Mutual insurers provide benefits to their direct policyholders, including voting rights and access to dividends. These rights derive from the insurance contract; the corporation's bylaws, charter, or articles of incorporation; state laws; and case law. A stock insurance company is a corporation owned by its stockholders with the objective to make a profit for the stockholders. Stock insurance companies have the ability to raise capital by selling additional shares of the company.

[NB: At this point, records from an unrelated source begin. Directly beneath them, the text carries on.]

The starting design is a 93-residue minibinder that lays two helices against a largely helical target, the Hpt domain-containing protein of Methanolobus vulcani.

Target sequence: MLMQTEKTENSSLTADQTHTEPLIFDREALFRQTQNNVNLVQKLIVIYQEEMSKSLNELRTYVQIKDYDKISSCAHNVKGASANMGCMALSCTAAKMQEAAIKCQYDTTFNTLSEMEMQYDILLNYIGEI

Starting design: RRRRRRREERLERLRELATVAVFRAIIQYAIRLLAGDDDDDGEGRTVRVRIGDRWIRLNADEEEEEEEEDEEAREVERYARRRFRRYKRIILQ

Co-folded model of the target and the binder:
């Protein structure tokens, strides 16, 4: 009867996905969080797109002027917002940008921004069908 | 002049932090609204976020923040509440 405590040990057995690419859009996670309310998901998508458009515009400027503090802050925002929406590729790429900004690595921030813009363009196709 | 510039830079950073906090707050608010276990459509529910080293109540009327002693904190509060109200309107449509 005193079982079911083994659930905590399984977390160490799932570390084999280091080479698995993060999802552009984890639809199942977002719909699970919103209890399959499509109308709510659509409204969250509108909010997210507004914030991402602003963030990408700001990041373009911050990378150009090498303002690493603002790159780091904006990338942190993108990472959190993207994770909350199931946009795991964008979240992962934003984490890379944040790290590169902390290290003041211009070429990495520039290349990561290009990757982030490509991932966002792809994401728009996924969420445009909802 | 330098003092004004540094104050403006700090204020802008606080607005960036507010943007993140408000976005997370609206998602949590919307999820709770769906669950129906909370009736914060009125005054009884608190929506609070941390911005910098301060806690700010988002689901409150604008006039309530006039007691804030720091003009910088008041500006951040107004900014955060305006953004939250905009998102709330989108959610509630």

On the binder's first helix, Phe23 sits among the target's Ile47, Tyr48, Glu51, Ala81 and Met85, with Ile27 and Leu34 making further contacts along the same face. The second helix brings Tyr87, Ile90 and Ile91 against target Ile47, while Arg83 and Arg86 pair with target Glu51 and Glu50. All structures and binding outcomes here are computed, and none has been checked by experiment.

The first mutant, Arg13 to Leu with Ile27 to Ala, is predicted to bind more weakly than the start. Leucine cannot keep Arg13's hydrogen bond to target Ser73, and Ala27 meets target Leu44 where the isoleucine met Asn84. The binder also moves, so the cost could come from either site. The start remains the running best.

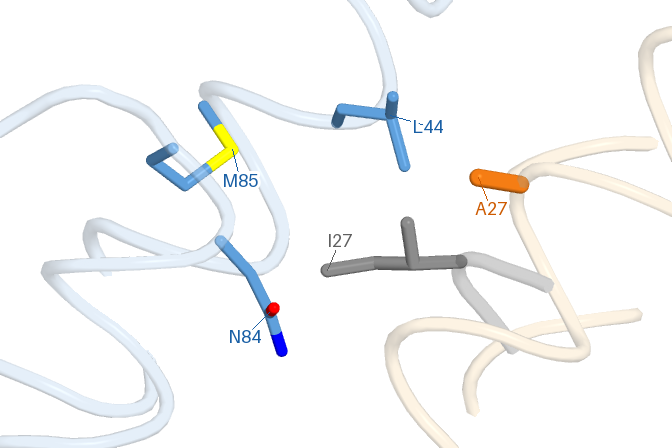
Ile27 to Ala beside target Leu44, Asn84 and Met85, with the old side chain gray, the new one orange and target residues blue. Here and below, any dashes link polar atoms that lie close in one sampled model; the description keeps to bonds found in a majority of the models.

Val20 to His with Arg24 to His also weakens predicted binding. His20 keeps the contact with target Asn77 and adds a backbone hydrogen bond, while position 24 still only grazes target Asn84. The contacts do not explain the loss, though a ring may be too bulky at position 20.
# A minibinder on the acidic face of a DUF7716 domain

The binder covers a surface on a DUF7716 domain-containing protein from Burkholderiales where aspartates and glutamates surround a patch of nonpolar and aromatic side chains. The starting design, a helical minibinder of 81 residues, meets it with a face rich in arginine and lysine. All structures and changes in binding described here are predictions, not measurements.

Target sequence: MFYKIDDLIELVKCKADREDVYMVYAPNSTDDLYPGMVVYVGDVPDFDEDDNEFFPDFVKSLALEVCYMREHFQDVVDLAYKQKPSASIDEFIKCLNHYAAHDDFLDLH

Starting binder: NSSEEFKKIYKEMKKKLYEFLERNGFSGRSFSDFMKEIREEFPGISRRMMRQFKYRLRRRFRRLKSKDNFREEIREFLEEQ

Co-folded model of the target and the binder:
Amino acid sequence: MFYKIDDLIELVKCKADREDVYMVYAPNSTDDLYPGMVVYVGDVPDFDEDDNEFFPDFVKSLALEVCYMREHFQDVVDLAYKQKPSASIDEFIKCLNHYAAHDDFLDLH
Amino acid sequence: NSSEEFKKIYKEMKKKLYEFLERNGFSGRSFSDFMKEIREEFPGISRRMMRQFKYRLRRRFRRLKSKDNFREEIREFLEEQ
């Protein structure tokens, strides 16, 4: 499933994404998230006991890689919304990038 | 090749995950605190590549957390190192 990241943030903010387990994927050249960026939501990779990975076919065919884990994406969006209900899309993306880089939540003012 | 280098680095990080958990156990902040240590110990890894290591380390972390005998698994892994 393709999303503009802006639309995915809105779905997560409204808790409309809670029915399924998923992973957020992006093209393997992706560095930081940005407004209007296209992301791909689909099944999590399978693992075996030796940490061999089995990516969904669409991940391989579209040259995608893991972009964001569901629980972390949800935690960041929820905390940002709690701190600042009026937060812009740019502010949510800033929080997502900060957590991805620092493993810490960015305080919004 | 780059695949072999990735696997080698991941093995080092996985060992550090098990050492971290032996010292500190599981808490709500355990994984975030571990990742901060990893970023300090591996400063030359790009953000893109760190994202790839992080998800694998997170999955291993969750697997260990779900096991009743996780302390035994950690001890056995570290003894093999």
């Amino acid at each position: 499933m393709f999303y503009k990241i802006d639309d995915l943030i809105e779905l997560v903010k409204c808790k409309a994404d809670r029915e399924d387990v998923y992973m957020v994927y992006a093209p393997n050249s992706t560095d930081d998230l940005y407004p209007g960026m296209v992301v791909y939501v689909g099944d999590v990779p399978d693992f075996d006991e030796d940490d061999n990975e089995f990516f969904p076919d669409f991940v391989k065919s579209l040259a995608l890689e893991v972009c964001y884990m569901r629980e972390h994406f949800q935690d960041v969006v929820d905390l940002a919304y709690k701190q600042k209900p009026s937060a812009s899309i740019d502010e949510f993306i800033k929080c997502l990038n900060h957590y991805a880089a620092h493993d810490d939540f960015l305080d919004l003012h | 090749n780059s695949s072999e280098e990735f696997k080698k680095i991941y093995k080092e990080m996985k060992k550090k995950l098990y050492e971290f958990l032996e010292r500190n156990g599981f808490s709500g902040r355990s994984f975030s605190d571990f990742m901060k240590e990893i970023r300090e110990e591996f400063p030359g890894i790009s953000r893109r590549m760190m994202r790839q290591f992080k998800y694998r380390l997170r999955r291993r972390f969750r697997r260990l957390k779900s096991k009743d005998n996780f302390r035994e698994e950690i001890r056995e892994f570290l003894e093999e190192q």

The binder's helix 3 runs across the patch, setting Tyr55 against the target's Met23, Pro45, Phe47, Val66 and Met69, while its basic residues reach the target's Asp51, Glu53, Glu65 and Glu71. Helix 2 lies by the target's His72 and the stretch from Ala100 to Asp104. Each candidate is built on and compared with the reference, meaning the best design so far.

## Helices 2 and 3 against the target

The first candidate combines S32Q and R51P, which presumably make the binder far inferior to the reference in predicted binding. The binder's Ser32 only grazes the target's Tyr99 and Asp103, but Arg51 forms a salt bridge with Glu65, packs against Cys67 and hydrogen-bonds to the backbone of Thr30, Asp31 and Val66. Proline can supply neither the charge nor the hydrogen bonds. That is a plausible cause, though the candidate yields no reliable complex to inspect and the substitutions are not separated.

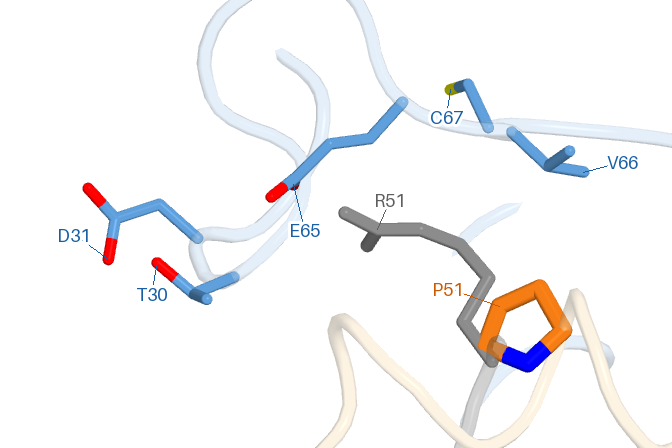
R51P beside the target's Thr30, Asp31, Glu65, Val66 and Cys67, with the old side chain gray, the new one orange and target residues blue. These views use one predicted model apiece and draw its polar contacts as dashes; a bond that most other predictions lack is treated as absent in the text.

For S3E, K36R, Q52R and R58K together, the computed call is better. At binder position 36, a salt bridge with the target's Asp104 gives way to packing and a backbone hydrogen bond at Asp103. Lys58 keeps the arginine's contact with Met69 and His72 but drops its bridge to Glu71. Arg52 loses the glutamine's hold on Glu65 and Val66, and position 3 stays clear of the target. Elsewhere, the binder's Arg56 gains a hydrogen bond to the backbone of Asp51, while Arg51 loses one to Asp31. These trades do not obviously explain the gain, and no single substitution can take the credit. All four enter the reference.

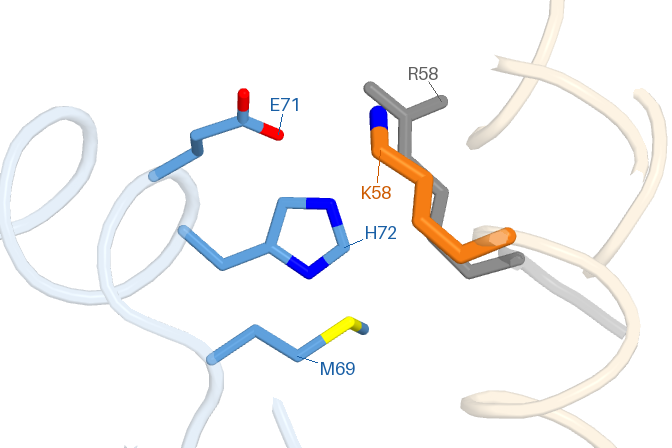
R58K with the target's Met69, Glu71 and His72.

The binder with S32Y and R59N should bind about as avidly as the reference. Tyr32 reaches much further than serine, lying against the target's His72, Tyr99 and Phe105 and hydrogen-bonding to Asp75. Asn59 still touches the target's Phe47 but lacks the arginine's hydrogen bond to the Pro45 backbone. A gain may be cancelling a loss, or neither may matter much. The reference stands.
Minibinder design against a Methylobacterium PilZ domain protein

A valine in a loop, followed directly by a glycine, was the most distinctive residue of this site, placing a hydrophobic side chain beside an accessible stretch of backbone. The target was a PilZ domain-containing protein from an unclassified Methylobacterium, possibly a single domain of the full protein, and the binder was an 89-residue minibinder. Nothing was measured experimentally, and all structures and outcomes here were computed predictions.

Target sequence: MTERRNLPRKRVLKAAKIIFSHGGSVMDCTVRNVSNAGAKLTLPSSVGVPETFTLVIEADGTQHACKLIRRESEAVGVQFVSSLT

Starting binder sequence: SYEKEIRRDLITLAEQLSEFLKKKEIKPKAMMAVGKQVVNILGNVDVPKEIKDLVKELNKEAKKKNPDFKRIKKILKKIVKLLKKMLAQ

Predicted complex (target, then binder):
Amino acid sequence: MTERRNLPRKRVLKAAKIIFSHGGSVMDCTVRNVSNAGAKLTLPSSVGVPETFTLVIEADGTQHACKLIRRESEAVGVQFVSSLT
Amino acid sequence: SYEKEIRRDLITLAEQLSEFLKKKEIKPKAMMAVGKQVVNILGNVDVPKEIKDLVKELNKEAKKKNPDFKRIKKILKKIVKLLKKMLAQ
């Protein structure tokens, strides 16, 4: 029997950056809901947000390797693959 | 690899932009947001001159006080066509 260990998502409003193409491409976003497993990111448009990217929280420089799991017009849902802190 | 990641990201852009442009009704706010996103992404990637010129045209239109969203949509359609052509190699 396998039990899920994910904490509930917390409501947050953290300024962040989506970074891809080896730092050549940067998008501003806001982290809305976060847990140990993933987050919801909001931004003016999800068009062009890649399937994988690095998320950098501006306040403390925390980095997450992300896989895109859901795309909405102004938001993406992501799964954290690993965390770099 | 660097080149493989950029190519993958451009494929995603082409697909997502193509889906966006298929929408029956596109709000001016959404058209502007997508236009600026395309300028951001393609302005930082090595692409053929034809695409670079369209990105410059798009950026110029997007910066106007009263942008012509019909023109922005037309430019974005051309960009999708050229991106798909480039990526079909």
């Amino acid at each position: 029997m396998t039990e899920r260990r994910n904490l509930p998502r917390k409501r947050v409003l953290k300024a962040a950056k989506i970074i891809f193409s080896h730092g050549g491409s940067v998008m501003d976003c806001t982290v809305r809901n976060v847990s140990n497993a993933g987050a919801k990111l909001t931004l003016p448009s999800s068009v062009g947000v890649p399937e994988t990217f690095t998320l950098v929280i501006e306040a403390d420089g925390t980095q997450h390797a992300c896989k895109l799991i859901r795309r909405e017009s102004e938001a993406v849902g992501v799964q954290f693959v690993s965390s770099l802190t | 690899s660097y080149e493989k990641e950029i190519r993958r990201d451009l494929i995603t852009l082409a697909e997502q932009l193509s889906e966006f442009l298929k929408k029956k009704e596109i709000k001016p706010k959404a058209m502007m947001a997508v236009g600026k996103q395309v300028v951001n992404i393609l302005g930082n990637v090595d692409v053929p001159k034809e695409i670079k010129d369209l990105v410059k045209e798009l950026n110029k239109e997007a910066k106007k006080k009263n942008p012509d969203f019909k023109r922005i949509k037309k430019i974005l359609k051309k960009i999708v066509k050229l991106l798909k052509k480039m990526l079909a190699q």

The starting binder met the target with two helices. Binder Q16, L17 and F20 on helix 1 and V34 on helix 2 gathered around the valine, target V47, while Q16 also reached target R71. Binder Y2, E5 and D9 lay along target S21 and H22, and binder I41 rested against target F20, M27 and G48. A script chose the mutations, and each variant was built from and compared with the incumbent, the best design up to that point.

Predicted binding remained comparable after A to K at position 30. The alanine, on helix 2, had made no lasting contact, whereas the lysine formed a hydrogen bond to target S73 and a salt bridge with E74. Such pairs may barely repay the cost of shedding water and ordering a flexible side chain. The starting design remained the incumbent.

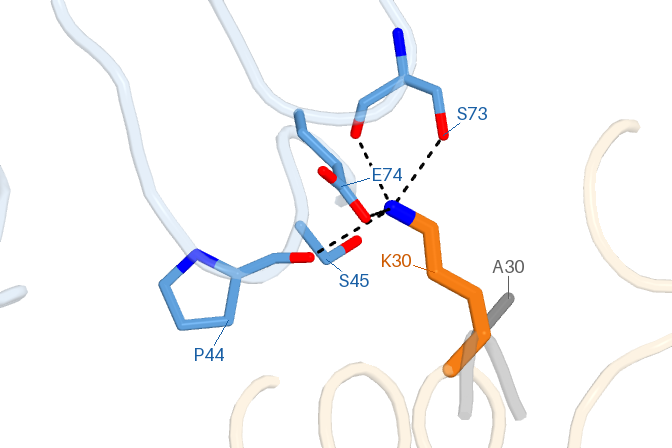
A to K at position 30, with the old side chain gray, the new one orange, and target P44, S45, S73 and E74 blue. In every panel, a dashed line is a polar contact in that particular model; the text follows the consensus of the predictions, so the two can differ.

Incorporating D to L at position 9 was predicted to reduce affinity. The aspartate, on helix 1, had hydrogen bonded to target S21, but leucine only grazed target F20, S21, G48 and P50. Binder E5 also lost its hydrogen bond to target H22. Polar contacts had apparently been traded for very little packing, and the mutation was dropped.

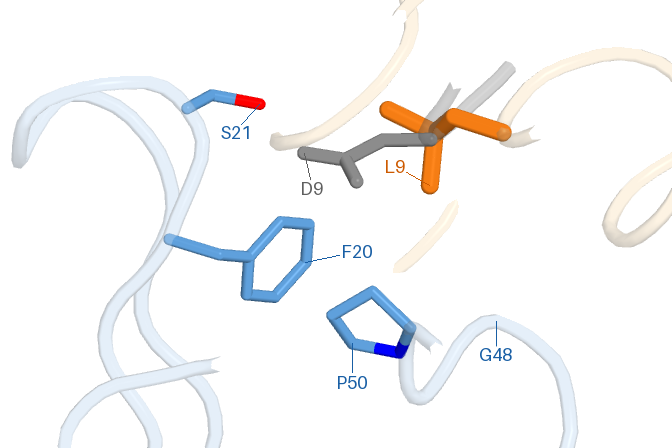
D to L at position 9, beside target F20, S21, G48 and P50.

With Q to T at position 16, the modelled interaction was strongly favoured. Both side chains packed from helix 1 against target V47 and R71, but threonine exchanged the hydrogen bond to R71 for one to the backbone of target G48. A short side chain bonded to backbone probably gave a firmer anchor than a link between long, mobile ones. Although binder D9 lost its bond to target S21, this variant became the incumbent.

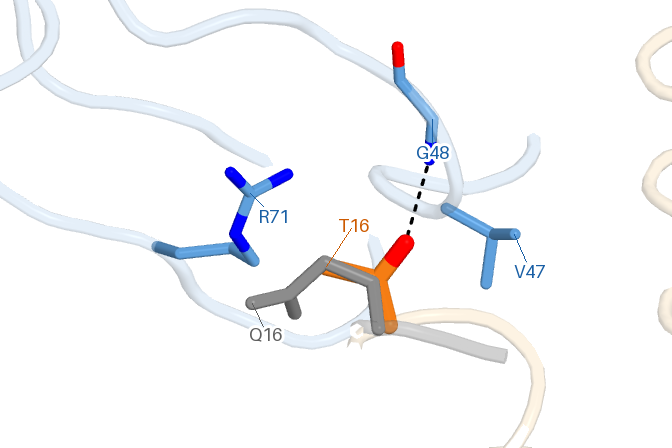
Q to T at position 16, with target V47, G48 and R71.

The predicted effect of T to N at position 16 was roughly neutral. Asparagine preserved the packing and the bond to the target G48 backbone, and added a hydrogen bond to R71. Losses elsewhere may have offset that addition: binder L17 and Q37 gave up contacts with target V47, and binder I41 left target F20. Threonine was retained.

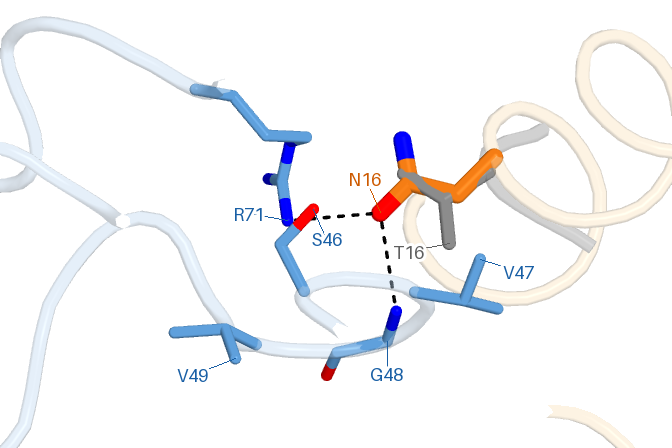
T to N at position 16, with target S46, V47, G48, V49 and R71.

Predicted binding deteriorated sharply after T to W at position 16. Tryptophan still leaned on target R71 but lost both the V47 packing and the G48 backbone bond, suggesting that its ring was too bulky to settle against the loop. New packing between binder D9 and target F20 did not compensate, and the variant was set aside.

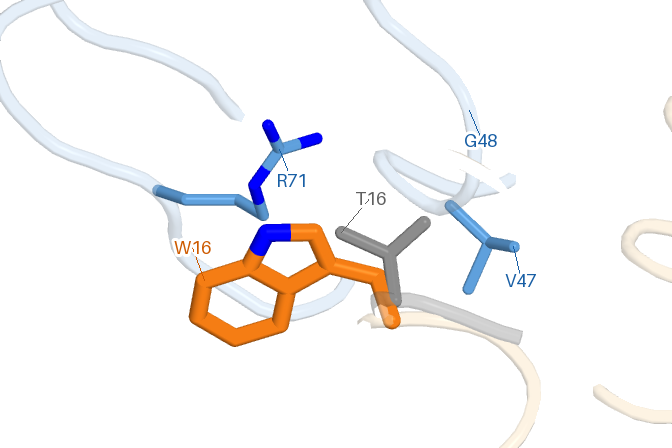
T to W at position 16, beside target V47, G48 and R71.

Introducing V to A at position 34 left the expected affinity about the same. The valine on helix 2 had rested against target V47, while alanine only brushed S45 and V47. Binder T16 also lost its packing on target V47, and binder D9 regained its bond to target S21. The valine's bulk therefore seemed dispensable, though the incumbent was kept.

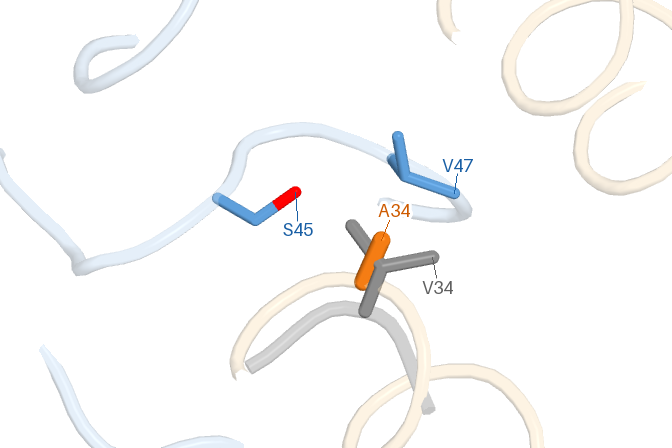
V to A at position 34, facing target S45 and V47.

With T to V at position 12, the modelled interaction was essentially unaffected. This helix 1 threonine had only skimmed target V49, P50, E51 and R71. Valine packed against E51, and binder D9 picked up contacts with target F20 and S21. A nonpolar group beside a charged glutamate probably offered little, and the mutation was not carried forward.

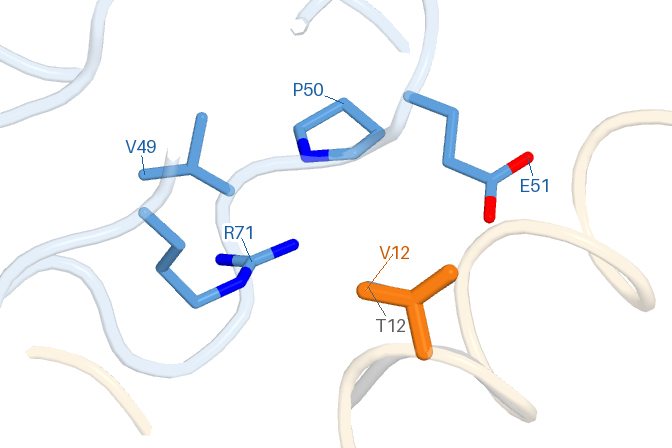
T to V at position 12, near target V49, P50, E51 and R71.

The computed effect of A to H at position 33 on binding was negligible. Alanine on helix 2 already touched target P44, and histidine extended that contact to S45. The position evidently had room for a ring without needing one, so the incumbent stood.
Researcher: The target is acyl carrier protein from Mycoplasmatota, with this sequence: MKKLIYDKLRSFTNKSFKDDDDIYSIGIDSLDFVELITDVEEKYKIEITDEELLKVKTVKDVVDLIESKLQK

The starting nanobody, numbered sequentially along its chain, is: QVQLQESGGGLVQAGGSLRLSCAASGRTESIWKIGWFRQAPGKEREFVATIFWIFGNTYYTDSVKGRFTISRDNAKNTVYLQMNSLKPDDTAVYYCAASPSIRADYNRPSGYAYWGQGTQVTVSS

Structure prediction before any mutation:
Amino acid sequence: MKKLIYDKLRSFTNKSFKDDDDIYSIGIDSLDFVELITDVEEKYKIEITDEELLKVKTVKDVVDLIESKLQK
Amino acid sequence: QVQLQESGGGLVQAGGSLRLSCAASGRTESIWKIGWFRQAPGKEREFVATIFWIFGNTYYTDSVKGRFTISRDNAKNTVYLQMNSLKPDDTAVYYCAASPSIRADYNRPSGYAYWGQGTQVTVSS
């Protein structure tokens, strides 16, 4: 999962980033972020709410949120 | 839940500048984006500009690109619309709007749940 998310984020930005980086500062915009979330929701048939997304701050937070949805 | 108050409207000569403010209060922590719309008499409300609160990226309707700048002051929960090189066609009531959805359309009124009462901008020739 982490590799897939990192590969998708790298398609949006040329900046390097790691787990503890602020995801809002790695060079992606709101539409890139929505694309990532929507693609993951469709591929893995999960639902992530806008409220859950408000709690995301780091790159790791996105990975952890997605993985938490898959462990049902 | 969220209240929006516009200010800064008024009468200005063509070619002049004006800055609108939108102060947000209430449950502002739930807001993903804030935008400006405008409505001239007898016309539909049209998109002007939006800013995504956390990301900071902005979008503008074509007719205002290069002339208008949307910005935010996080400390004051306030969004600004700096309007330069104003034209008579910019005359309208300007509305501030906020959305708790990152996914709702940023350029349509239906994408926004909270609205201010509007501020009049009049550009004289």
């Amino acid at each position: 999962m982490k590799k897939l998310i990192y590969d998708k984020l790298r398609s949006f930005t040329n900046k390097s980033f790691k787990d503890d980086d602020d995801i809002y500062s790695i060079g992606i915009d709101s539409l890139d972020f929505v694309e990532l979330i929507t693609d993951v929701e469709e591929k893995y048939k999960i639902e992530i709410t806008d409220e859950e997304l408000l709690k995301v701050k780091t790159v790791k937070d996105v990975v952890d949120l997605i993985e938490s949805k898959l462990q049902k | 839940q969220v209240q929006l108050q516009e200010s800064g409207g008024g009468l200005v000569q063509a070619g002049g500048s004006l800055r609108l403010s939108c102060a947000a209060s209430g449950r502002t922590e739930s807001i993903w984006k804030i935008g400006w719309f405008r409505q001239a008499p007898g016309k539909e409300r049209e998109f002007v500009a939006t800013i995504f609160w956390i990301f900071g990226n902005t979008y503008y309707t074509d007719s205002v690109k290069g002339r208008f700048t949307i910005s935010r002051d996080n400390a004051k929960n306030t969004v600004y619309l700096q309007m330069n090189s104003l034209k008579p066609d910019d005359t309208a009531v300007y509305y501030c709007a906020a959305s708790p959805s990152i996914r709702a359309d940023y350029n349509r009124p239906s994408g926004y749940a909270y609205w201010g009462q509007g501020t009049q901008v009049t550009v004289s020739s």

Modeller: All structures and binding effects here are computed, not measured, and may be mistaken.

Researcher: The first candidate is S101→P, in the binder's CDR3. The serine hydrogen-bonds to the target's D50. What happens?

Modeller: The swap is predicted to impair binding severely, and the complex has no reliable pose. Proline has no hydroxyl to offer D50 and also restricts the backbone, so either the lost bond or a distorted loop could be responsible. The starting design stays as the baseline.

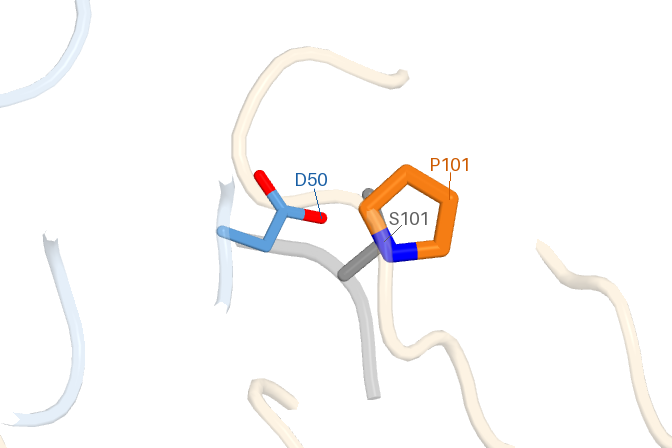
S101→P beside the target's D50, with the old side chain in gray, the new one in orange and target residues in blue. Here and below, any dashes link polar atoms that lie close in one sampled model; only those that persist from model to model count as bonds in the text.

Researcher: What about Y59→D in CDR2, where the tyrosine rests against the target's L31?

Washington law does not provide for the creation of mutual insurance holding companies. Nationally, 34 states provide statutory authority to create mutual insurance holding companies. In these states, a mutual insurance company can convert to a mutual insurance holding company structure by electing to do so under the applicable insurance statutes, and obtaining the necessary approvals of members, board of directors, and insurance regulators. Under the mutual insurance holding company structure, a parent mutual holding company is created and the mutual insurance company is converted to a stock insurance company, which is a subsidiary of the mutual holding company. The policyholders of the stock insurance company continue as members of the mutual holding company.
Permitting the Reorganization of Mutual Insurers. A domestic mutual insurer may reorganize as a stock corporation pursuant to a plan approved by the Office of the Insurance Commissioner (OIC). A domestic mutual insurer may be wholly reinsured in, its assets transferred to, and its liabilities assumed by, another mutual or stock insurer under terms and conditions approved by the OIC.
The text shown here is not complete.